L'Ouganda fait partie des pays où le paiement de la dot reste une institution. Il semble inimaginable que la famille du marié ne verse pas de l'argent ou n'offre pas des biens à la famille de l'épouse. A l'inverse, le divorce n'était jusqu'ici possible que si cette somme ou son équivalent étaient restitués.
Cela fait plusieurs années que cette pratique est dénoncée par l'ONG ougandaise Mifumi. Car selon cette organisation, le paiement de la dot « réduit la femme à du bétail, à une chose que l'on possède et qui peut être achetée ou échangée contre de la marchandise ».
Selon Mifumi, le système de la dot et de son nécessaire remboursement favorise les violences conjugales. Car, si elle n'a pas les moyens de rembourser sa belle-famille, une épouse maltraitée ne peut échapper à son mari.

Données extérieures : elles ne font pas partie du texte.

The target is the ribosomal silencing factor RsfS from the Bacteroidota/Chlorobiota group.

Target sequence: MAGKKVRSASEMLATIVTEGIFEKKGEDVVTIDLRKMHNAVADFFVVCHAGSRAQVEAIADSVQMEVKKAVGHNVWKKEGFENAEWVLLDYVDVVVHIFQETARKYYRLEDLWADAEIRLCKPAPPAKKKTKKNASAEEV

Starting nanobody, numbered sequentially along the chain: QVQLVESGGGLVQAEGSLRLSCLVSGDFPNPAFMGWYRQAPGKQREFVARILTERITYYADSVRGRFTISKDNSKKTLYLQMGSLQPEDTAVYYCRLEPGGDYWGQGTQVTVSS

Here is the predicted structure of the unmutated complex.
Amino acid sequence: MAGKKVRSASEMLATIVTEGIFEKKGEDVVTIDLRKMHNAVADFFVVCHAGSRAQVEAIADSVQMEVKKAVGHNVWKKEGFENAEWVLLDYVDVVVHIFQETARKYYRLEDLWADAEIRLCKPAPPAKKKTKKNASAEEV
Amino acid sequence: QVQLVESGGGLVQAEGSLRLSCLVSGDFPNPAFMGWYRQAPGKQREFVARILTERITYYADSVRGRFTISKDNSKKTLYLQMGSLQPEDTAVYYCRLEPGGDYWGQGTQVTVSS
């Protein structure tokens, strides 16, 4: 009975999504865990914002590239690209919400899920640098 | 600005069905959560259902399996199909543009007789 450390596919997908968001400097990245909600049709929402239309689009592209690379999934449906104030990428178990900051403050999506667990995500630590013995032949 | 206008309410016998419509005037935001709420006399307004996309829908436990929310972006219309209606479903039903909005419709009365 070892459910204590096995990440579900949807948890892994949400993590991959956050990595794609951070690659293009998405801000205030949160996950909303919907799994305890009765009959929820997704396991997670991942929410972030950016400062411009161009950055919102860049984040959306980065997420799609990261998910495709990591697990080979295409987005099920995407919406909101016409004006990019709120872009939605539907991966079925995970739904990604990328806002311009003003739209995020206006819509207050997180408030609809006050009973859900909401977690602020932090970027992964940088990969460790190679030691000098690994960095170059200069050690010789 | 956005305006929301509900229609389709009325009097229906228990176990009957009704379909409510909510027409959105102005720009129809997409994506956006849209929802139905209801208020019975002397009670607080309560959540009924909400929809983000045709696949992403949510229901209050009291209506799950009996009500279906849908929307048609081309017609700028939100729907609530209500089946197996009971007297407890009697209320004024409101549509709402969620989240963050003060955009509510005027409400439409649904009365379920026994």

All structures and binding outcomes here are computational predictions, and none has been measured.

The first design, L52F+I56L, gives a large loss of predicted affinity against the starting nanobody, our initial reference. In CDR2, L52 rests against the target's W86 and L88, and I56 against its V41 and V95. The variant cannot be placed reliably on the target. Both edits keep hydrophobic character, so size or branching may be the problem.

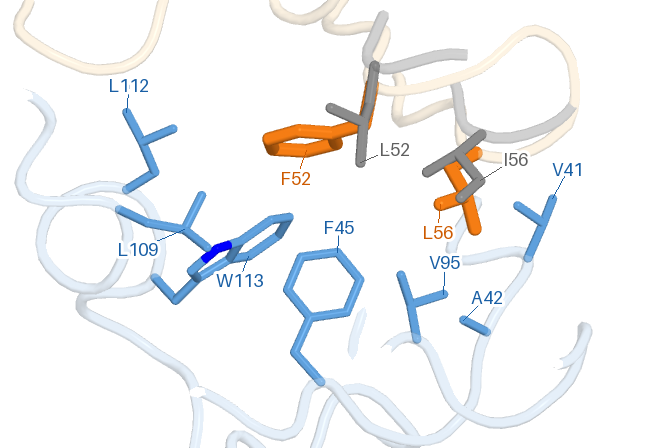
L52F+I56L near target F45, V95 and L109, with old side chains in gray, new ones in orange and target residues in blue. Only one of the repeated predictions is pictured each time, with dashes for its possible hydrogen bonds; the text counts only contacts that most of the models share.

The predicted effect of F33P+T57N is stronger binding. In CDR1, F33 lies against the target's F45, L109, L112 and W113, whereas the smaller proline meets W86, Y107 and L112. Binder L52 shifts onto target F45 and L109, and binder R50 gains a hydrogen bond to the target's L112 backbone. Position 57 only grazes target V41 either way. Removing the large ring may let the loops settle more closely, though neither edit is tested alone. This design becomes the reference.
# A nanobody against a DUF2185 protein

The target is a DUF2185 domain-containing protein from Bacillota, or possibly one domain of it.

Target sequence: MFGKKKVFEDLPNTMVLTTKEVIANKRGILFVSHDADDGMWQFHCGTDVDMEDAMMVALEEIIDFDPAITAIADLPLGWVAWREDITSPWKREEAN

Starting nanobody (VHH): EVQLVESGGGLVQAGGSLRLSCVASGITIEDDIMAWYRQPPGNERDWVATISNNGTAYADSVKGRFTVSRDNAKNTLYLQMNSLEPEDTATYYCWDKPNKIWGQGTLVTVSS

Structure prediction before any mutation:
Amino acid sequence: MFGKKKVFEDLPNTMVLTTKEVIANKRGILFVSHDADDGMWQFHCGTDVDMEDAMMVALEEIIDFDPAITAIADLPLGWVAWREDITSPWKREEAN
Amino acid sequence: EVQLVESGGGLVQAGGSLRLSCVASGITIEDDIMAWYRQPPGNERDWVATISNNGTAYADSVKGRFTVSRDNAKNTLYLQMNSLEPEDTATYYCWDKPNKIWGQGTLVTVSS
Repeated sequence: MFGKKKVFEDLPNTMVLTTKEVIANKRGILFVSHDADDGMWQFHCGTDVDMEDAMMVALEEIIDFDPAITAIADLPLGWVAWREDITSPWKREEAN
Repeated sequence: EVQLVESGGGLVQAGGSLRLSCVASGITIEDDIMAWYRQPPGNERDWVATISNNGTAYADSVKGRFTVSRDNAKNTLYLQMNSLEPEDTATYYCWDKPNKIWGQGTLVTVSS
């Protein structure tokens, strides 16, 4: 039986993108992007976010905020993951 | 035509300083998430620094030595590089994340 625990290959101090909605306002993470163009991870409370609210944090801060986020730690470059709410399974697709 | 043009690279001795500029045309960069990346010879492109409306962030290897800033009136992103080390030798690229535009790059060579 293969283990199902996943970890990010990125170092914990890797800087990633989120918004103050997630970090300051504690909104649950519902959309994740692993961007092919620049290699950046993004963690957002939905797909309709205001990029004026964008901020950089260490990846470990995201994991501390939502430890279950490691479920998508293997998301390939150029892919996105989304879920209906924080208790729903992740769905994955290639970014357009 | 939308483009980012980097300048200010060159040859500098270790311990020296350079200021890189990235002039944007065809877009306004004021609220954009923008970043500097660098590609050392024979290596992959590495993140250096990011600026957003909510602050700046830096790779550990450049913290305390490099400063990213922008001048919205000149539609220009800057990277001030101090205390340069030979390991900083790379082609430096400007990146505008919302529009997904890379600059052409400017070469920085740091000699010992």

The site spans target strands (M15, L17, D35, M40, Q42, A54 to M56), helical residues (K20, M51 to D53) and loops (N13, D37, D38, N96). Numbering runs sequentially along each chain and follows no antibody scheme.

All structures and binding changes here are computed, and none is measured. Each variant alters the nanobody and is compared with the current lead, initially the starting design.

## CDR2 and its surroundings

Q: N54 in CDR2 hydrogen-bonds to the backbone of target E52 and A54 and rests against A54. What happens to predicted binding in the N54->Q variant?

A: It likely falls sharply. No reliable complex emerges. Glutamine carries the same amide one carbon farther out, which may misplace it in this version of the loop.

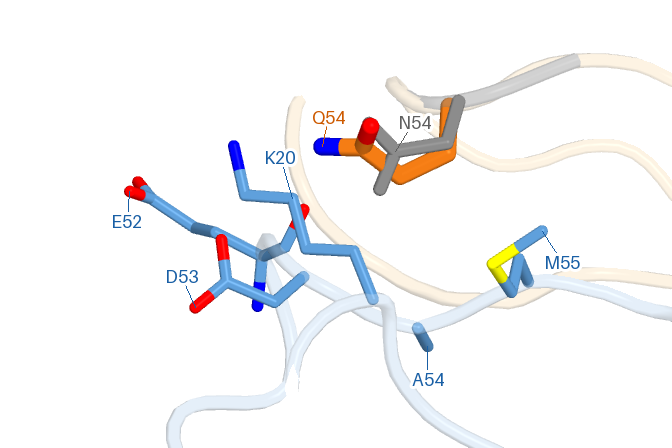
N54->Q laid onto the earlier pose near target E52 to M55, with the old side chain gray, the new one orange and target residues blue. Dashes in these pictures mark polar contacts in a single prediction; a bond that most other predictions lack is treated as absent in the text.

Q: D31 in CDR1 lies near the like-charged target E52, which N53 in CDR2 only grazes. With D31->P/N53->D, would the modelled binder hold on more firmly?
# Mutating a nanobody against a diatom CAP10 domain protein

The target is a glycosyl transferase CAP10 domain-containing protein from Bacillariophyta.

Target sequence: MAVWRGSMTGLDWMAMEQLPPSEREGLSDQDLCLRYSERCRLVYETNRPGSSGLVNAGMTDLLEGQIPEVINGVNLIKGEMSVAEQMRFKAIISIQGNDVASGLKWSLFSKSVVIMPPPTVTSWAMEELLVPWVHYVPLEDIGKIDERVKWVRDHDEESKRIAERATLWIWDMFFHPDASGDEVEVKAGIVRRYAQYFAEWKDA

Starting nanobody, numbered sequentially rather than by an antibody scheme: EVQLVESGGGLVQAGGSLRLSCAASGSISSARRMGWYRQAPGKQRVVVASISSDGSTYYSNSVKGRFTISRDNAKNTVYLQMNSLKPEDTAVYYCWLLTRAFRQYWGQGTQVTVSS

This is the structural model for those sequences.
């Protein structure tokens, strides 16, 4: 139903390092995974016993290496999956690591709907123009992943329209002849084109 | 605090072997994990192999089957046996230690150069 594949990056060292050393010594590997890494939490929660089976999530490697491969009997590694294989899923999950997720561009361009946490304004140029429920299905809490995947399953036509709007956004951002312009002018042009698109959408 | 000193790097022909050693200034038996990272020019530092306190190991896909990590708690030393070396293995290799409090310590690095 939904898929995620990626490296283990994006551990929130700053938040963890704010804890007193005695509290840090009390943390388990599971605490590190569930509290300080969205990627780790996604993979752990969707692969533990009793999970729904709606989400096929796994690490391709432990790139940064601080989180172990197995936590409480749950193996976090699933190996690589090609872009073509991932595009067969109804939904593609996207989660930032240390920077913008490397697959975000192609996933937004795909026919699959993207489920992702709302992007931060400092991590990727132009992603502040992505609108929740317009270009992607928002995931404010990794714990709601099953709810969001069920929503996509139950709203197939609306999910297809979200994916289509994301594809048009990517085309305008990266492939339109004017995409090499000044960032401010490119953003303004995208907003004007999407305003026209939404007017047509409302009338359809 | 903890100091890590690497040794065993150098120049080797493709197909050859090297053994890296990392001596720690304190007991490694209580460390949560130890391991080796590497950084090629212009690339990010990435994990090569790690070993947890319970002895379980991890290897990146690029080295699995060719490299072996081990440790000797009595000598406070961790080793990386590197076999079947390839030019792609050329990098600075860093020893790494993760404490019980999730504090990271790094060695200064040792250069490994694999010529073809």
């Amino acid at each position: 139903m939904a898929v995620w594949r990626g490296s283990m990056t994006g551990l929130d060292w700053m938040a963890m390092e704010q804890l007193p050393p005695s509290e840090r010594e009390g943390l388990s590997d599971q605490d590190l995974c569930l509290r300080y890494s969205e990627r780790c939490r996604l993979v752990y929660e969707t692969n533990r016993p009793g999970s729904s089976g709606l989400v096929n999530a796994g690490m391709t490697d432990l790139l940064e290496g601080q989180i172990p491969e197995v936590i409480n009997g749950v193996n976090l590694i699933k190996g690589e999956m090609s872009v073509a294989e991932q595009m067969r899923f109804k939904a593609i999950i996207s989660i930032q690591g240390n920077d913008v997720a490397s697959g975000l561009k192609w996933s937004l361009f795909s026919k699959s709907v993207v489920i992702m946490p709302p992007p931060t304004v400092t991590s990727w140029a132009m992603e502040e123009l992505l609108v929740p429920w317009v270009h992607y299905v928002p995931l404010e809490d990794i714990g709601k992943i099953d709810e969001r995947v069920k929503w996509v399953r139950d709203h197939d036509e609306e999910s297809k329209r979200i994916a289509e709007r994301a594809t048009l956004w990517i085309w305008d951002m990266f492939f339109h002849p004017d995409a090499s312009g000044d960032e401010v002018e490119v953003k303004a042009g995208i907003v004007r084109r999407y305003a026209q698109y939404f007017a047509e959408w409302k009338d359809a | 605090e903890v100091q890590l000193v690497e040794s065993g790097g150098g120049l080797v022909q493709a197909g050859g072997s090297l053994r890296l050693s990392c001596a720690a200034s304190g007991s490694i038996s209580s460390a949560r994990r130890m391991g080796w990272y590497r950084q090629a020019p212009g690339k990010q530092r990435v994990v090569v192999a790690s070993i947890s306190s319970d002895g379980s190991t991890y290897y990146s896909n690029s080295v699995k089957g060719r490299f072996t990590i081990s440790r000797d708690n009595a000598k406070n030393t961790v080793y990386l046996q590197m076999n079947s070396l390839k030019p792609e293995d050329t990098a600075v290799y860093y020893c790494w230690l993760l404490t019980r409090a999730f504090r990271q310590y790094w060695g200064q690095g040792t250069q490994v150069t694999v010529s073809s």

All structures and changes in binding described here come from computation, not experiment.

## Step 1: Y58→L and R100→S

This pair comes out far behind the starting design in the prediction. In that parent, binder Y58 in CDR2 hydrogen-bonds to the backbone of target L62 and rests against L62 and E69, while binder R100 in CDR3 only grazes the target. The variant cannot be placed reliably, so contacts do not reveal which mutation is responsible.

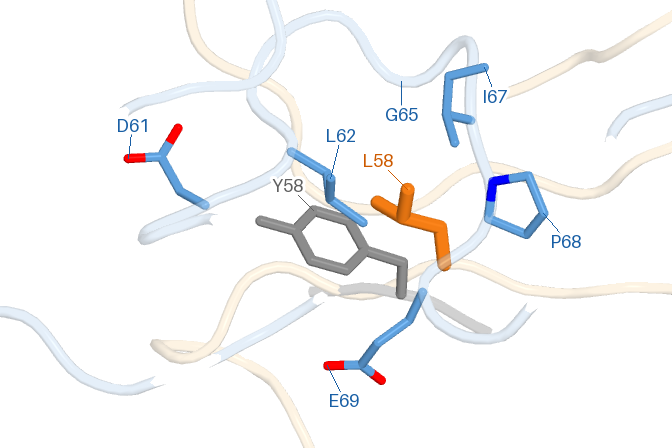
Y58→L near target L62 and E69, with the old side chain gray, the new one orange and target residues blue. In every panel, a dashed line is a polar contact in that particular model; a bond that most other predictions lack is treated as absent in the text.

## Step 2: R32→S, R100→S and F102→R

En 2007, Mifumi avait saisi la Cour constitutionnelle ougandaise pour demander que l'acceptation du divorce ne soit pas soumise au paiement de la dot. Sa demande a été dans un premier temps rejetée, mais l'ONG a décidé de faire appel devant la Cour suprême.
Cette dernière instance a estimé que l'obligation de rembourser la belle famille était inconstitutionnelle. « Le remboursement met la dignité de la femme en péril », a même estimé le président de la Cour suprême, Bart Katureebe, dans les colonnes du quotidien Daily Monitor.